Please see the video below for an idea of how to massage your snake’s belly.
This technique is commonly referred to as a “rat-lax” in the snake keeping world, and it should only be used as a last resort if you can not get your pet seen by a veterinarian, and you have already tried the other methods listed above.
If your snake is still accepting food, you can inject their regular pre-killed prey item with mineral oil at a dosage of 1 mL/kg (0.46 mL/lb or 0.03mL/oz) of your snake’s body weight.
If the above techniques have not helped, and your snake has lost his appetite, seems weak or lethargic, and looks visibly bloated, it is time for an emergency visit to your reptile veterinarian.
Please keep in mind that impaction will kill your snake if it goes untreated.

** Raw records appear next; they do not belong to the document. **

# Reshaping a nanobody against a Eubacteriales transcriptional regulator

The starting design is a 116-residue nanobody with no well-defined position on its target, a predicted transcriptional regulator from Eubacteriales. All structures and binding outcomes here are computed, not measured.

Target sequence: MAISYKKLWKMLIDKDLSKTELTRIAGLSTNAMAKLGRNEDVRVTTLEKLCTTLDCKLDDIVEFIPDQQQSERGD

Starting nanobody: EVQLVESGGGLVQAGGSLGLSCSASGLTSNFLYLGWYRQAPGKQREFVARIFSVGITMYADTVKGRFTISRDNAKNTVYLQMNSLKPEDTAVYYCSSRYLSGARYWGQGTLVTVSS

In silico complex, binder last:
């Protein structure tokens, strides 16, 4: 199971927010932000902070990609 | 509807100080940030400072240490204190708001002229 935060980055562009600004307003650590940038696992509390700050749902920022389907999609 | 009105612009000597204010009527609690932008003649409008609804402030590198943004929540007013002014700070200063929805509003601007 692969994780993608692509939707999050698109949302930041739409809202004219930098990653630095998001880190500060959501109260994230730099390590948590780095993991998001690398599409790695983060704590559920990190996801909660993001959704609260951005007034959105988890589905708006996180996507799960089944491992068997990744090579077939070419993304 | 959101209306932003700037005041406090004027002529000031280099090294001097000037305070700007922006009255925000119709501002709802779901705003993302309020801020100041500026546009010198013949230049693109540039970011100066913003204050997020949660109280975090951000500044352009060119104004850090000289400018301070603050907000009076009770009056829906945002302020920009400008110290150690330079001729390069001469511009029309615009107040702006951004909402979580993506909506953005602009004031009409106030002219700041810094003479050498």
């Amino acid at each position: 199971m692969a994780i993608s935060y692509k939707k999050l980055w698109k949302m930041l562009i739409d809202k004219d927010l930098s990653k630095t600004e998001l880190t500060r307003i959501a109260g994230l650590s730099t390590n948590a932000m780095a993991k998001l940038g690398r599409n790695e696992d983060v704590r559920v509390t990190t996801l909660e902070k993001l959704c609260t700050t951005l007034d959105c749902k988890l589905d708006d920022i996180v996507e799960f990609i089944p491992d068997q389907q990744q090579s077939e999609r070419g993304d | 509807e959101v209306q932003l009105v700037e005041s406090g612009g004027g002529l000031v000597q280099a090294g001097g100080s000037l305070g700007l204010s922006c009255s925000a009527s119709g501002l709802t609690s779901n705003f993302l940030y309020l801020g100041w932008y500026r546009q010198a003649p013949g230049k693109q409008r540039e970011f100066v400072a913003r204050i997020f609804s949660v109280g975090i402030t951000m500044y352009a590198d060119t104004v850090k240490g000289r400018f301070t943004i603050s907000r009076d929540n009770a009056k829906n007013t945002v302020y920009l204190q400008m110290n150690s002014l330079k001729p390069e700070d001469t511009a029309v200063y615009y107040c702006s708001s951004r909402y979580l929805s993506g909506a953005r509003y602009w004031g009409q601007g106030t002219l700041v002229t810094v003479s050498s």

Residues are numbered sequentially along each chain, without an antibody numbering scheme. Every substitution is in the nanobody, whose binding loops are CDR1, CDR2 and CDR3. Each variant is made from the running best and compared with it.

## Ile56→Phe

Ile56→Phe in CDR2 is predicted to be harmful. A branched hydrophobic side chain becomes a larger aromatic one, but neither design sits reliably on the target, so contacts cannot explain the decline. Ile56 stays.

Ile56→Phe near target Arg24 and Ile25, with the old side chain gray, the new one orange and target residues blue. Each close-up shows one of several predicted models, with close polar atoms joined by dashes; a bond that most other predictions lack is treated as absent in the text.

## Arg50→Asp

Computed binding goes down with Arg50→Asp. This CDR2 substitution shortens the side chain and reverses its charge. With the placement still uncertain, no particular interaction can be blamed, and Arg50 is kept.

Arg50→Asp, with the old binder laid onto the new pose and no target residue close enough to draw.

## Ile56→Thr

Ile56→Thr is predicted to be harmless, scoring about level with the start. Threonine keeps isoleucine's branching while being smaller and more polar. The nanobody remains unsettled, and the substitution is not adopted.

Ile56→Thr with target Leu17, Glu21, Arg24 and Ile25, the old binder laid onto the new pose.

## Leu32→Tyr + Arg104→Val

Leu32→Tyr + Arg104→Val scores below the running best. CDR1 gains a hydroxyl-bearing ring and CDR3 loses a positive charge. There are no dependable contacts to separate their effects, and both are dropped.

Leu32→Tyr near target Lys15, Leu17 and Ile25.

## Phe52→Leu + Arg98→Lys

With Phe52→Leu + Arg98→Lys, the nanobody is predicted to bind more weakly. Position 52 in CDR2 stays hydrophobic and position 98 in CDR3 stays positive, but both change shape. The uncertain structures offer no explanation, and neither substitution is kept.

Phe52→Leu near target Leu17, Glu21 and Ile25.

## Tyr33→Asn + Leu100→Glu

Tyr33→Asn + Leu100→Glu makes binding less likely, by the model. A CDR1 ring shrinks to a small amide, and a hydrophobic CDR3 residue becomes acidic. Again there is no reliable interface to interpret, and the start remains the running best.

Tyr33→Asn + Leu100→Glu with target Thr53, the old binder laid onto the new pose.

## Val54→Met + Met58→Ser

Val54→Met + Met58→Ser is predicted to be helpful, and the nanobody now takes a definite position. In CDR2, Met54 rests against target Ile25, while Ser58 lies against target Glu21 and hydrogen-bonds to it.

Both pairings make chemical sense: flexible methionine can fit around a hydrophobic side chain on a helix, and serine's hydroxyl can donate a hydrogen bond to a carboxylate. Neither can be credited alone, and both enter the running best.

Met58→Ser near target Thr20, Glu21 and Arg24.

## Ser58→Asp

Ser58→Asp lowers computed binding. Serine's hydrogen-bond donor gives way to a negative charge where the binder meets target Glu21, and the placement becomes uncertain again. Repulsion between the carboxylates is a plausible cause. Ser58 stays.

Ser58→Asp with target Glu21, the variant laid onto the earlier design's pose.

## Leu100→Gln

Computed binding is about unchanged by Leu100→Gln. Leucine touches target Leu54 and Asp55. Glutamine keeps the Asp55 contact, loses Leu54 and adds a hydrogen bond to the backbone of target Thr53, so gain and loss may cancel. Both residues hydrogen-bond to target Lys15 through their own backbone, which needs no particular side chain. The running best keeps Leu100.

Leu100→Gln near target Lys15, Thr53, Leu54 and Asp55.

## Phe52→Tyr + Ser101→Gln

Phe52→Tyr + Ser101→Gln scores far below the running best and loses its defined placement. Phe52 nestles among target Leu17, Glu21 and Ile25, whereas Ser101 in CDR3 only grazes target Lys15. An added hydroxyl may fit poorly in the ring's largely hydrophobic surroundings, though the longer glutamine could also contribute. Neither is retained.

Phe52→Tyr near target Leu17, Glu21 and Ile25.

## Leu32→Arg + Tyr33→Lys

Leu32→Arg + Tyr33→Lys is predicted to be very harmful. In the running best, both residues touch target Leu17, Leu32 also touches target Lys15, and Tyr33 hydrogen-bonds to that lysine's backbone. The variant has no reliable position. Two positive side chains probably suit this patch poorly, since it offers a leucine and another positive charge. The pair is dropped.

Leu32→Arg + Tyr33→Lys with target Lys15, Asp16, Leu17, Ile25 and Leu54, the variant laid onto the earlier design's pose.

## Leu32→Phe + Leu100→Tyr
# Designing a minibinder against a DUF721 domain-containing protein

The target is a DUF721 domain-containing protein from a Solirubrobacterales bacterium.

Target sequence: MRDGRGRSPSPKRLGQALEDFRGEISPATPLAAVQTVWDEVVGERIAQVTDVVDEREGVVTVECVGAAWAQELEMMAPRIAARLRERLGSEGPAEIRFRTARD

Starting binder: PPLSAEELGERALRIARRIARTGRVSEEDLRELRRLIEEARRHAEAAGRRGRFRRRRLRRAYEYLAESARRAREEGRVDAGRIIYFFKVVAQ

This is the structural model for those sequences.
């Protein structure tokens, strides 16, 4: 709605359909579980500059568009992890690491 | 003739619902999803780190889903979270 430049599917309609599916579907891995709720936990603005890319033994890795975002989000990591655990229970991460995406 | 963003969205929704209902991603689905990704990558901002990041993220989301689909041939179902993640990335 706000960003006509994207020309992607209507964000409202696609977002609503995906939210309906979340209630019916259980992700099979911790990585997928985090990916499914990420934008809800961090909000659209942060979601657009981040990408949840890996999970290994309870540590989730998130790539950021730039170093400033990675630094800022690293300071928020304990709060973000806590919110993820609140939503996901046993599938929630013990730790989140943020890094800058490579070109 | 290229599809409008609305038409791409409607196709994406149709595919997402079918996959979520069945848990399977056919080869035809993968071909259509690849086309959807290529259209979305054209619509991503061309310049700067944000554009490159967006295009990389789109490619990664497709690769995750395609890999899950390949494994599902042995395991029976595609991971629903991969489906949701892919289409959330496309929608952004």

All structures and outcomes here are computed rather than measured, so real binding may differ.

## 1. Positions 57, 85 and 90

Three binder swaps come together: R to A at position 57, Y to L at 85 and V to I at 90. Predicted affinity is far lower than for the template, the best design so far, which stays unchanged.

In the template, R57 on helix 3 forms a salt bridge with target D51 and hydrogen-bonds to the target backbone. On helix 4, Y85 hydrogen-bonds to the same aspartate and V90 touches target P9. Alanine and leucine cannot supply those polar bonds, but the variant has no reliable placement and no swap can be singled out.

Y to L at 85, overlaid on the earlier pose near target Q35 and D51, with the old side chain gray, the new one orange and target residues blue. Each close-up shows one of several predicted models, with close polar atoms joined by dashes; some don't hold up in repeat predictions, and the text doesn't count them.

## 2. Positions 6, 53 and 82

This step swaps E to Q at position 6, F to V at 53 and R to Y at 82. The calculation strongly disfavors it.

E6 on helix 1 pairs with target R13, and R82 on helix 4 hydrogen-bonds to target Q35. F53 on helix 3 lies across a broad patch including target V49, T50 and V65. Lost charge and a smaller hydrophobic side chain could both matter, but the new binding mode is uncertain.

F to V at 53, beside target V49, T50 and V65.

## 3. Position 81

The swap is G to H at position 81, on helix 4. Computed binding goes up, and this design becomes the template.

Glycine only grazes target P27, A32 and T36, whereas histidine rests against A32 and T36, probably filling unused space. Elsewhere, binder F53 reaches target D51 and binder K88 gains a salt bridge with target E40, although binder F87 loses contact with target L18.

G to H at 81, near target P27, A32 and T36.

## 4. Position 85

Your veterinarian may attempt an enema on your snake, and if that doesn’t work, he will likely need surgery to remove the impaction.
Wrapping Up Snake Poop
Congratulations! You’ve reached the end of your crash course in snake poop! I hope that you now feel comfortable and confident in evaluating the appearance and frequency of your snake’s excrement.
However, above all else, please keep in mind:
- Colorful or infrequent poops. This is most often biologically normal. It doesn’t require any action on your part unless your snake is displaying other symptoms like bloating, lethargy, and lack of appetite. Otherwise, you can usually let nature take its course.
- Risk of Home Remedies. Some home remedies have inherent risks. Please do not attempt any of them without at least consulting with your veterinarian, and unless you are entirely confident with the technique. A visit with your veterinarian is always the preferred and safer option.